O amor não avisa quando chega, não bate à porta de maneira educada e nem pede licença para entrar. Ele entra devagar, como se estivesse a testar o terreno, para ver se é bem-vindo. Mas por vezes, aparece como uma porta aberta pelo vento, bagunçando tudo aquilo que parecia estar no sítio. Muita gente diz que o amor é uma decisão tomada por nós, enquanto outras pessoas dizem que o amor é algo que está pré-determinado, um destino que nos espera. Mas, na realidade, numa vida cheia de autocarros atrasados, mensagens enviadas sem resposta e dias em que os cansaços se sobrepõem ao coração, percebemos que o amor parece uma coisa pequena, mas teimosa. Uma atenção que permanece, um cuidado que continua e uma presença que não necessita de barulho para existir.
Nem sempre o amor é bonito. Por
vezes, é confuso e também mal compreendido. Há dias em que o silêncio é extremo
e outros em que há excesso de barulho. Quando existem momentos piores, alguma
coisa nos puxa para o outro, e não é por obrigação, mas por um laço difícil de
explicar. Por vezes, isso pode parecer um pouco estranho, mas o amor não é algo
que tenha de ser explicado para ser sentido. O amor existe e irá sempre
continuar a existir e nós conseguimos notar a sua presença, mesmo que não
possamos colocá-lo em palavras.
E então, há o amor nas coisas
simples, que quase passam despercebidas. Um olhar que entende antes de falares,
um “chegaste bem?” que não é apenas uma rotina, mas um gesto de cuidado. Um
espaço partilhado onde não precisas de estar sempre bem para pertencer. Onde
podes ser tu mesmo, sem precisar de fingir força o tempo todo. O conforto de
não ter de ser perfeito, de poder ser apenas humano. Talvez o amor não seja um
grande acontecimento. Talvez seja um conjunto de pequenas escolhas repetidas.

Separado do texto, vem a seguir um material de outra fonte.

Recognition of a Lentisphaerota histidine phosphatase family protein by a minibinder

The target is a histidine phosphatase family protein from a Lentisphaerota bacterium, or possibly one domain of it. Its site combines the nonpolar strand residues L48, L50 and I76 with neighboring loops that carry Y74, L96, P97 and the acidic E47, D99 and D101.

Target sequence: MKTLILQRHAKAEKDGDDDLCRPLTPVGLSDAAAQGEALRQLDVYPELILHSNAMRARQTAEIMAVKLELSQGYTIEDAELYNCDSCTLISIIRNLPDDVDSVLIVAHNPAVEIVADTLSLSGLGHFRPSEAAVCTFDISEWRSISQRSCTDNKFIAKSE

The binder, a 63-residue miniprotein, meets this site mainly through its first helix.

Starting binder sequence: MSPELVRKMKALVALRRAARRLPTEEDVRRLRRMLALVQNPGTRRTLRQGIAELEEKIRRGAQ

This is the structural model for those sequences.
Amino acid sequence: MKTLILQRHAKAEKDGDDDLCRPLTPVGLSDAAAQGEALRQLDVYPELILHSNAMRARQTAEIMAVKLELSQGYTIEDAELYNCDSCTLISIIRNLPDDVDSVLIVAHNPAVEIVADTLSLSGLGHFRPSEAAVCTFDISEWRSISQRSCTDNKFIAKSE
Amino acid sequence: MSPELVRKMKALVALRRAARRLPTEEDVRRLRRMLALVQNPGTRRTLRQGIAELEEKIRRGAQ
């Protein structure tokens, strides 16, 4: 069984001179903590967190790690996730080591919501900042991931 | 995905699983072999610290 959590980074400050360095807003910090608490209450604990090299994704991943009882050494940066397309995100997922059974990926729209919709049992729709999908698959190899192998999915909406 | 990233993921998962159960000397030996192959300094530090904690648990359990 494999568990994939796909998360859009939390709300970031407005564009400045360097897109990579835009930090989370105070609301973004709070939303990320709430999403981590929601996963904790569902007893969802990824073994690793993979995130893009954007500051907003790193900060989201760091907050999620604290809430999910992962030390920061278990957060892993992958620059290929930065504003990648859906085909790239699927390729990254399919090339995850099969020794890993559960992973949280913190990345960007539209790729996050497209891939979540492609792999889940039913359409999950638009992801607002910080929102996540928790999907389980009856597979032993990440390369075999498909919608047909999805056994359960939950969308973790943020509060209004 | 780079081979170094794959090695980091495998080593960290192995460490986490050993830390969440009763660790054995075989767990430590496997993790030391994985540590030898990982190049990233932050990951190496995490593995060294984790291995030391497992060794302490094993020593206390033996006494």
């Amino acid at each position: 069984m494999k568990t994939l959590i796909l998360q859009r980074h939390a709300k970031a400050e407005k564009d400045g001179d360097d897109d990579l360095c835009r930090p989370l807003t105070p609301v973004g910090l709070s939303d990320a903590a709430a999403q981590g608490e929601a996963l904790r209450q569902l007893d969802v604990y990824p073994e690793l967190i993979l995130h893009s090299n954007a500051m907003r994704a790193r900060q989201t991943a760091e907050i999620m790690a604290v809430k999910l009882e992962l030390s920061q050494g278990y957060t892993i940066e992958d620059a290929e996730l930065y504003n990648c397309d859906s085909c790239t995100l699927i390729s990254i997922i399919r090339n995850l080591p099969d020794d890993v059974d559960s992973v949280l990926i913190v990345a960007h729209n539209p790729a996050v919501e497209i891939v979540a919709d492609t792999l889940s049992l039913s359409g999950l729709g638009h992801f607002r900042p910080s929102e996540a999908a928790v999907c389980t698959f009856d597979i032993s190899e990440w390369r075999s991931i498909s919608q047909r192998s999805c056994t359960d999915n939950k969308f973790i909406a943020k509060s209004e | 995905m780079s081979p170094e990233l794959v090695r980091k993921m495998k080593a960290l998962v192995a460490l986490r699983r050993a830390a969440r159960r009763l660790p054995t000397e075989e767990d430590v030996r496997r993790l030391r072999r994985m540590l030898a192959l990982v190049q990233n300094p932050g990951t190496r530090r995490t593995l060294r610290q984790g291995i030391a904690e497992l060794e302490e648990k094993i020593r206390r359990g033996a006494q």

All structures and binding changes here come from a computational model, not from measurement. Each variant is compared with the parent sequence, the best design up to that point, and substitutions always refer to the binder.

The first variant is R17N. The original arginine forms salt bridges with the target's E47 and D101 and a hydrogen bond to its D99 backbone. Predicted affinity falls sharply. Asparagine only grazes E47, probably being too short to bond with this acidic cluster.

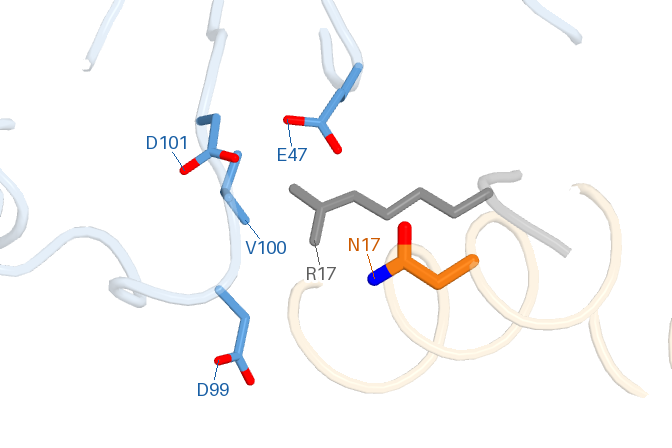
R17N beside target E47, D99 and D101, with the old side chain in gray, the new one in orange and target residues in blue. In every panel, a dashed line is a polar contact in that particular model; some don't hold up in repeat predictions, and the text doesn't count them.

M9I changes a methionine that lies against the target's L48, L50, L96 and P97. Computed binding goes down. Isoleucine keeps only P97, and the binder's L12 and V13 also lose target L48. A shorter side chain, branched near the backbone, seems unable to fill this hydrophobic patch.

Ficar quando é mais fácil sair. Ouvir quando é mais fácil ignorar. Tentar
entender quando seria mais simples desistir. Essas escolhas nem sempre são
heroicas. Muitas vezes, são silenciosas, quase invisíveis. Mas são essas
decisões que sustentam tudo o que vem a seguir, que fazem o amor crescer e
fortalecer-se.
O amor também aprende. Ensinar o
amor a crescer não é fácil. Há tropeços, palavras ditas de forma inadequada.
Momentos em que se diz mais do que se deveria e outros em que se deveria ter
dito muito mais. Mas o amor, quando é verdadeiro, não desaparece à primeira
falha. Fica ali, procurando entender como seguir em frente, como aprender com
os erros e continuar a crescer. E há também o lado do amor que poucos gostam de
admitir. Nem sempre é confortável. Às vezes, expõe-nos. Faz-nos dizer coisas
que não sabíamos que estavam dentro de nós. Obriga-nos a olhar para nós mesmos
com uma honestidade que pode ser desconfortável, mas é necessária. Amar alguém
é também ser visto, de verdade, com todas as nossas falhas, medos e
contradições. E continuar a ser escolhido, mesmo assim, é um presente precioso.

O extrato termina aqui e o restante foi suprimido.